The Springdale, Ark.-based company's pork business also saw margins slip in the current quarter, although there have been signs of improvement recently, according to Lochner. "We expect to continue our strong performance in the back half of the year," he said.
Meanwhile, Tyson's Chicken segment has continued to do well as consumers switch from higher-priced beef and pork to less expensive proteins such as chicken. The company expects a strong performance, particularly in the second half of Fiscal 2013, leading to continued optimism that Tyson's full-year results will be better than fiscal 2012.
"Demand is strong, and we're seeing signs of consumers trading from beef to chicken," Lochner said. "Even with pricing up substantially year over year, chicken is a good value for consumers, and foodservice continues to promote chicken heavily."
In other company news, Tyson plans to launch a new line of all natural chicken under the new NatureRaised Farms brand.

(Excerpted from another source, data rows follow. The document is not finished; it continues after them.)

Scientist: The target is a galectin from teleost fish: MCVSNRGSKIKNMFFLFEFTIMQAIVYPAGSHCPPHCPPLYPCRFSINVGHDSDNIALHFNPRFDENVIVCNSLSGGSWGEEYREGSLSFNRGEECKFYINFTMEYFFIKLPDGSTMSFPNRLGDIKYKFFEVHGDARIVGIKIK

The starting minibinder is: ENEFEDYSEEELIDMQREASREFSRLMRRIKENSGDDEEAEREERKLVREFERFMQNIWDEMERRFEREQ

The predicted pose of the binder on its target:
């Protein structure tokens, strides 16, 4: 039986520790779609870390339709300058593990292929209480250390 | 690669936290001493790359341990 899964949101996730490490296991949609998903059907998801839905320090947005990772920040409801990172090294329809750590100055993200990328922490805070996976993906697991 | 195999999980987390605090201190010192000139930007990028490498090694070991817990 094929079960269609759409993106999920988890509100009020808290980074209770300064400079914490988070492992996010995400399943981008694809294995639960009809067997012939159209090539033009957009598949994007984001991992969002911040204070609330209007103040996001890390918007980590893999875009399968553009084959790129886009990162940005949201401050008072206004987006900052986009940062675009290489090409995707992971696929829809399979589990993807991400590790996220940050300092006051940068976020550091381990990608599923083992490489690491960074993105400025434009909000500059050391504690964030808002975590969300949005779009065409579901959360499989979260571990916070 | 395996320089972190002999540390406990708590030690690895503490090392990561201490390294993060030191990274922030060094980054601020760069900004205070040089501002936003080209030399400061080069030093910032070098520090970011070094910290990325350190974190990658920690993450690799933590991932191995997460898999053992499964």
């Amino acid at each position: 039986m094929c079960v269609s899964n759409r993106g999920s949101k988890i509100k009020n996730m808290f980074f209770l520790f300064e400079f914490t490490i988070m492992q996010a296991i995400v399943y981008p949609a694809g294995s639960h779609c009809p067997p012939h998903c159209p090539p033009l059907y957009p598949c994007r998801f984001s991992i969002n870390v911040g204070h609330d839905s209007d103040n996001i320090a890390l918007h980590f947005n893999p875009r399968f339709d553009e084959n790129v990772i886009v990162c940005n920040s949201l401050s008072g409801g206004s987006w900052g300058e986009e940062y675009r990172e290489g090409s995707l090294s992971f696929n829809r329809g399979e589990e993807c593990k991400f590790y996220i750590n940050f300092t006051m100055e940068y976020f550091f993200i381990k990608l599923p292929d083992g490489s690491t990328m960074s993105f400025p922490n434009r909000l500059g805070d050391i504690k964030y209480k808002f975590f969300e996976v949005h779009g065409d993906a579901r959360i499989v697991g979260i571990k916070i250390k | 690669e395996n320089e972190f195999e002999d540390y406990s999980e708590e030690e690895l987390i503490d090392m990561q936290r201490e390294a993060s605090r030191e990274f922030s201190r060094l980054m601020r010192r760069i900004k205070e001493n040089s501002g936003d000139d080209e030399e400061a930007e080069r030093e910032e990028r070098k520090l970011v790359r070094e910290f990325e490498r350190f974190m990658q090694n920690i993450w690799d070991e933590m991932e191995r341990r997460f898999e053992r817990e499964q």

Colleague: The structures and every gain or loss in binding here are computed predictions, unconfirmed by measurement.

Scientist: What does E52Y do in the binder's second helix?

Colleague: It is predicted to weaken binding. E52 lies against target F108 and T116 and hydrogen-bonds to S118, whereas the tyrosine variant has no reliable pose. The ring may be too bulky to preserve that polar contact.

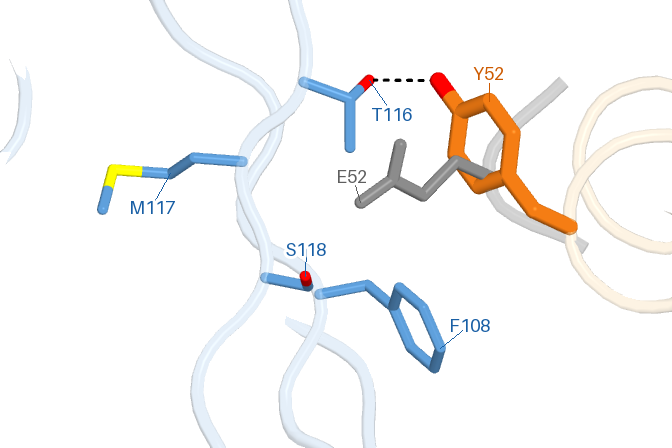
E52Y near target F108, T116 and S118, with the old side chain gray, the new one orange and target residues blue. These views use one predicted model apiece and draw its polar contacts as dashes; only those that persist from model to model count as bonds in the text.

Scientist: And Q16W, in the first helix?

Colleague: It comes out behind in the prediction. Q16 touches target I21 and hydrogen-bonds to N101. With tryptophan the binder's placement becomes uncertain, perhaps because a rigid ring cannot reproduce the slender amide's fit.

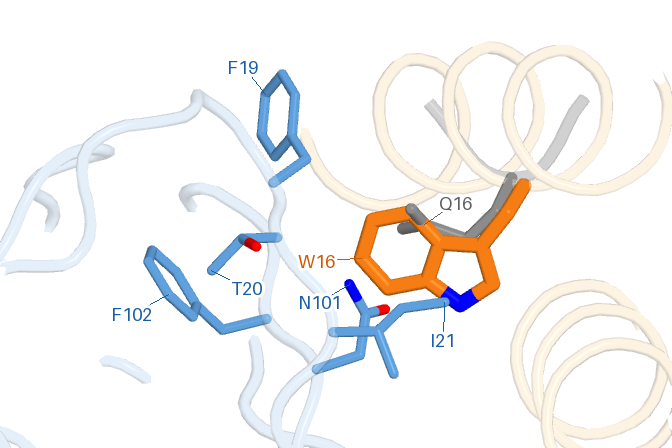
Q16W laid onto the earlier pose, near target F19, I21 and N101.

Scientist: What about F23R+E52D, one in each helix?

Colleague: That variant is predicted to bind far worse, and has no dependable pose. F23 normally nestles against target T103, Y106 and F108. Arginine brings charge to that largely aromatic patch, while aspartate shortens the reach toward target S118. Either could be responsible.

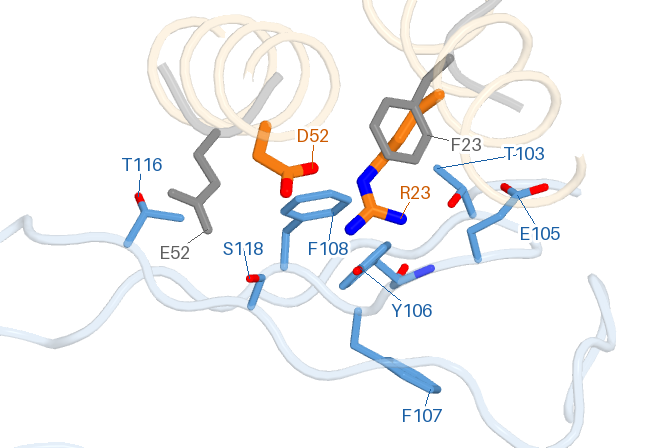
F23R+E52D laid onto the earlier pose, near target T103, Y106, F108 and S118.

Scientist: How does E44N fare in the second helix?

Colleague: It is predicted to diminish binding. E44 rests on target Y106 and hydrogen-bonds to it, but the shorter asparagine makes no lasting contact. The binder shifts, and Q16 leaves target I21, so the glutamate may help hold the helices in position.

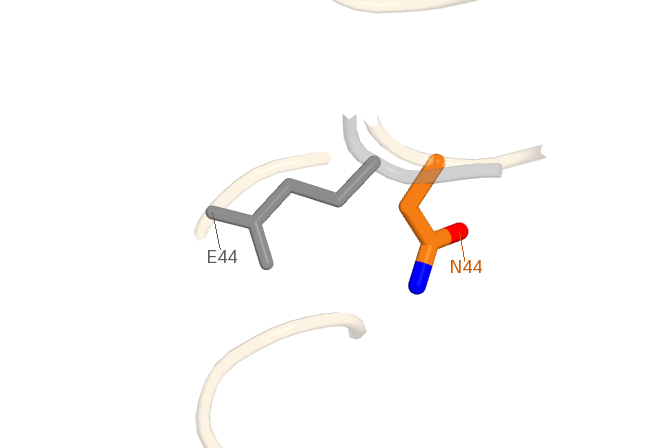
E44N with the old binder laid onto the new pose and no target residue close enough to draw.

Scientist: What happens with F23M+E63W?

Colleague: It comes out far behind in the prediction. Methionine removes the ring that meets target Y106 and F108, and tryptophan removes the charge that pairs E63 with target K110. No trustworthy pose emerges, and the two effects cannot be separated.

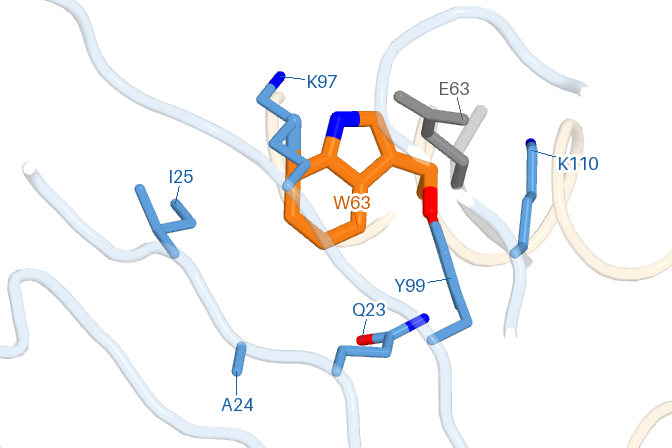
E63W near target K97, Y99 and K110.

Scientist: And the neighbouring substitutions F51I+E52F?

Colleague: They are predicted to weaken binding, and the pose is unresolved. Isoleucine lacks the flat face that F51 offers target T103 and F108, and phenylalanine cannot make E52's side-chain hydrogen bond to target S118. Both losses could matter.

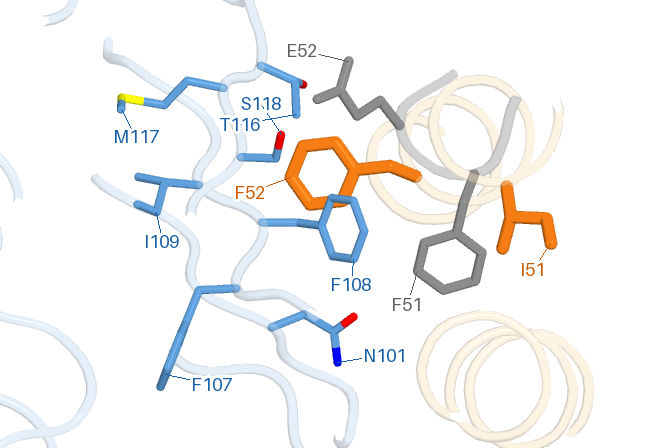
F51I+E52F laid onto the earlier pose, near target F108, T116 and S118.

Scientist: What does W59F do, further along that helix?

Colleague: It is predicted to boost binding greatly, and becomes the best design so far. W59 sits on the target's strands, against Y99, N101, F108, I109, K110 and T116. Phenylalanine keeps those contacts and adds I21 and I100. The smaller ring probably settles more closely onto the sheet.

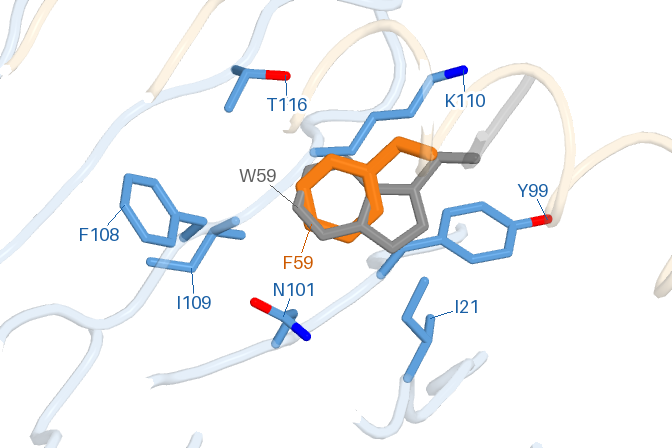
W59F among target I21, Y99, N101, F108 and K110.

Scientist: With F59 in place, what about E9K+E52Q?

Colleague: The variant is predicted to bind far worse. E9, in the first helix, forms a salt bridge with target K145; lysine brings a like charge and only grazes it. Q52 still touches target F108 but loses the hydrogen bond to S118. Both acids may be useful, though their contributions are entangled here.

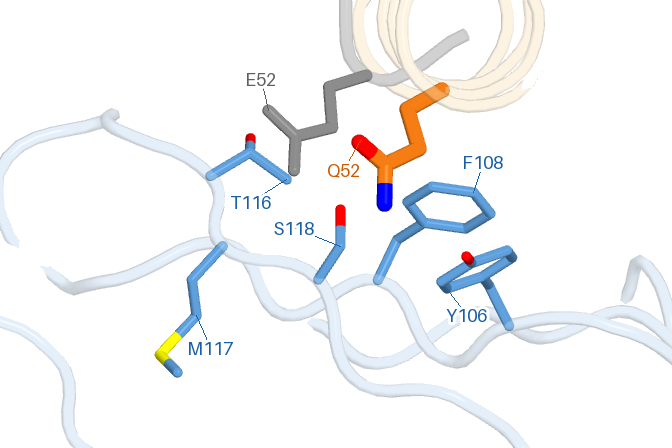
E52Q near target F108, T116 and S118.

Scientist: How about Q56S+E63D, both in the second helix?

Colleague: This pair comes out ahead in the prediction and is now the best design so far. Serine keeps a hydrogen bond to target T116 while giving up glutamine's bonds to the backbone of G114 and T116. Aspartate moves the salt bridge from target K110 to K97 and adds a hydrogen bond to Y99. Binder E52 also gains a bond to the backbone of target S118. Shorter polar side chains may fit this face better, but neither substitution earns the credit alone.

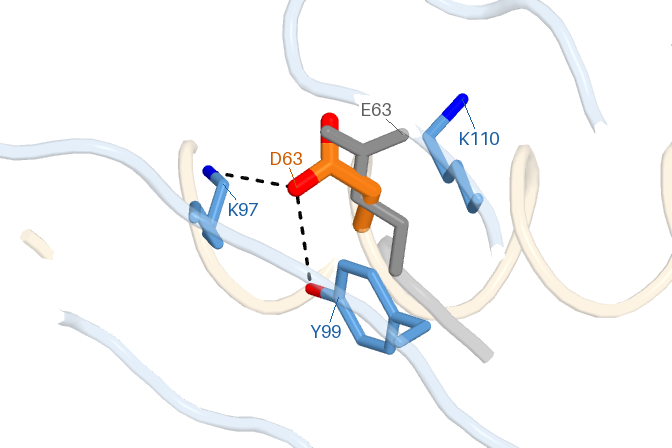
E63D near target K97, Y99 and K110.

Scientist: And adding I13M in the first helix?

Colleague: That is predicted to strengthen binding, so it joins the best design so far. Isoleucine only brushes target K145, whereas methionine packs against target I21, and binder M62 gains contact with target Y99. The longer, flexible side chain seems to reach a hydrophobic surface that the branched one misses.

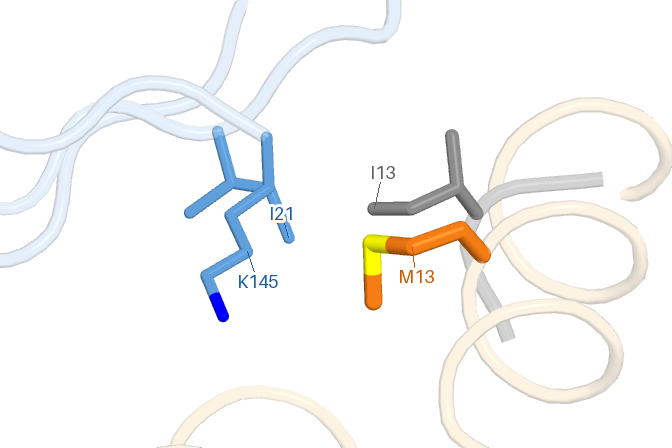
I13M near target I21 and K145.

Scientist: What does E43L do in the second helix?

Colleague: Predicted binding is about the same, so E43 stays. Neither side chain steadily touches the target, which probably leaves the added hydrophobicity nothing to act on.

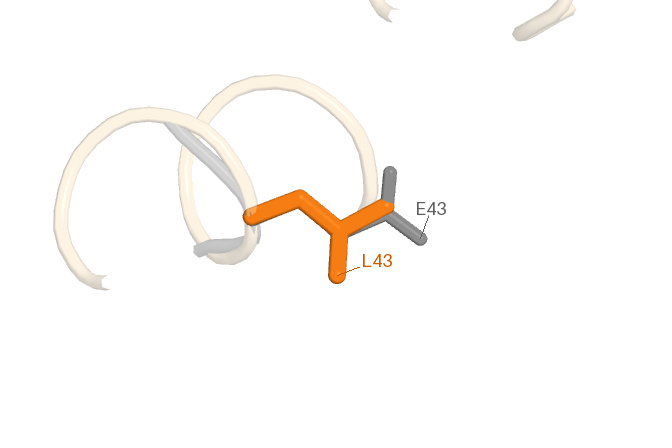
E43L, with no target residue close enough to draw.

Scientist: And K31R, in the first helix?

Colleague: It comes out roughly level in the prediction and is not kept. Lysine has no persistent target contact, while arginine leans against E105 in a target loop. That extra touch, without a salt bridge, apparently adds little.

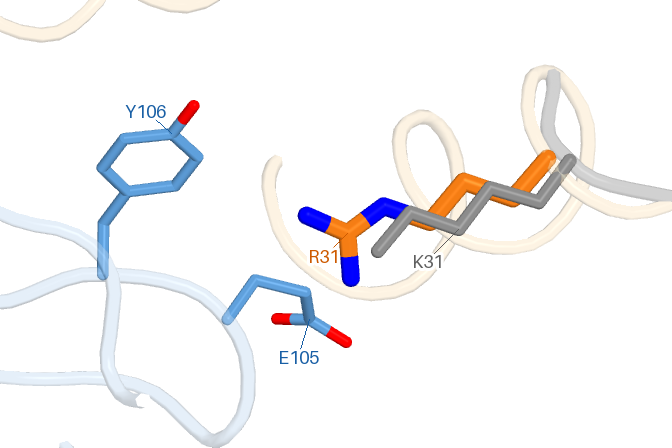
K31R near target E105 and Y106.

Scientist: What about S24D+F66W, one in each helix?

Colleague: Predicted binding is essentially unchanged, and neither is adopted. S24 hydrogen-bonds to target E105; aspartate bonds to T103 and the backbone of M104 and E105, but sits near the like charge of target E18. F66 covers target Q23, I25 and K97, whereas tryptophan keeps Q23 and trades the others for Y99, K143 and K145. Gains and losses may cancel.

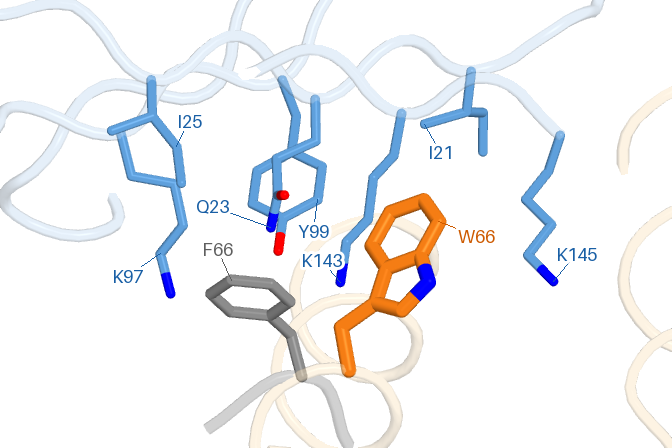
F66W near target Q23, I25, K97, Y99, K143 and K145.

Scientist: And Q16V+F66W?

The product line is Tyson's entry to the cage-free, antibiotic and hormone-free category of chickens that are fed a 100 percent vegetarian diet. NatureRaised Farms brand fresh chicken will be available at retail in April.
The new brand is part of Tyson's strategy to diversify its business through higher-margin, value added products. Dennis Leatherby, Tyson's executive vice president and CFO, said there is value in the diversity of Tyson's multi-protein, multi-channel, multi-national business.
"We're going to grow sales of domestic value-added chicken and prepared foods," Leatherby said. "We're not a commodity protein company. That's not our goal, nor our destiny. Value added is currently about a third of our sales, which includes food service as well as branded retail products.
"Looking ahead to 2014 and beyond, we expect total company top-line sales to grow 3-4 percent annually, and value-added sales should grow 6-8 percent a year. We expect sales from international production to grow at an annual rate of 12-16 percent.
"International growth is focused on production and further processing in Brazil, China and India, in addition to our long-standing poultry business in Mexico. We're able to execute this growth strategy because we have a strong capital structure, and that creates opportunities for us."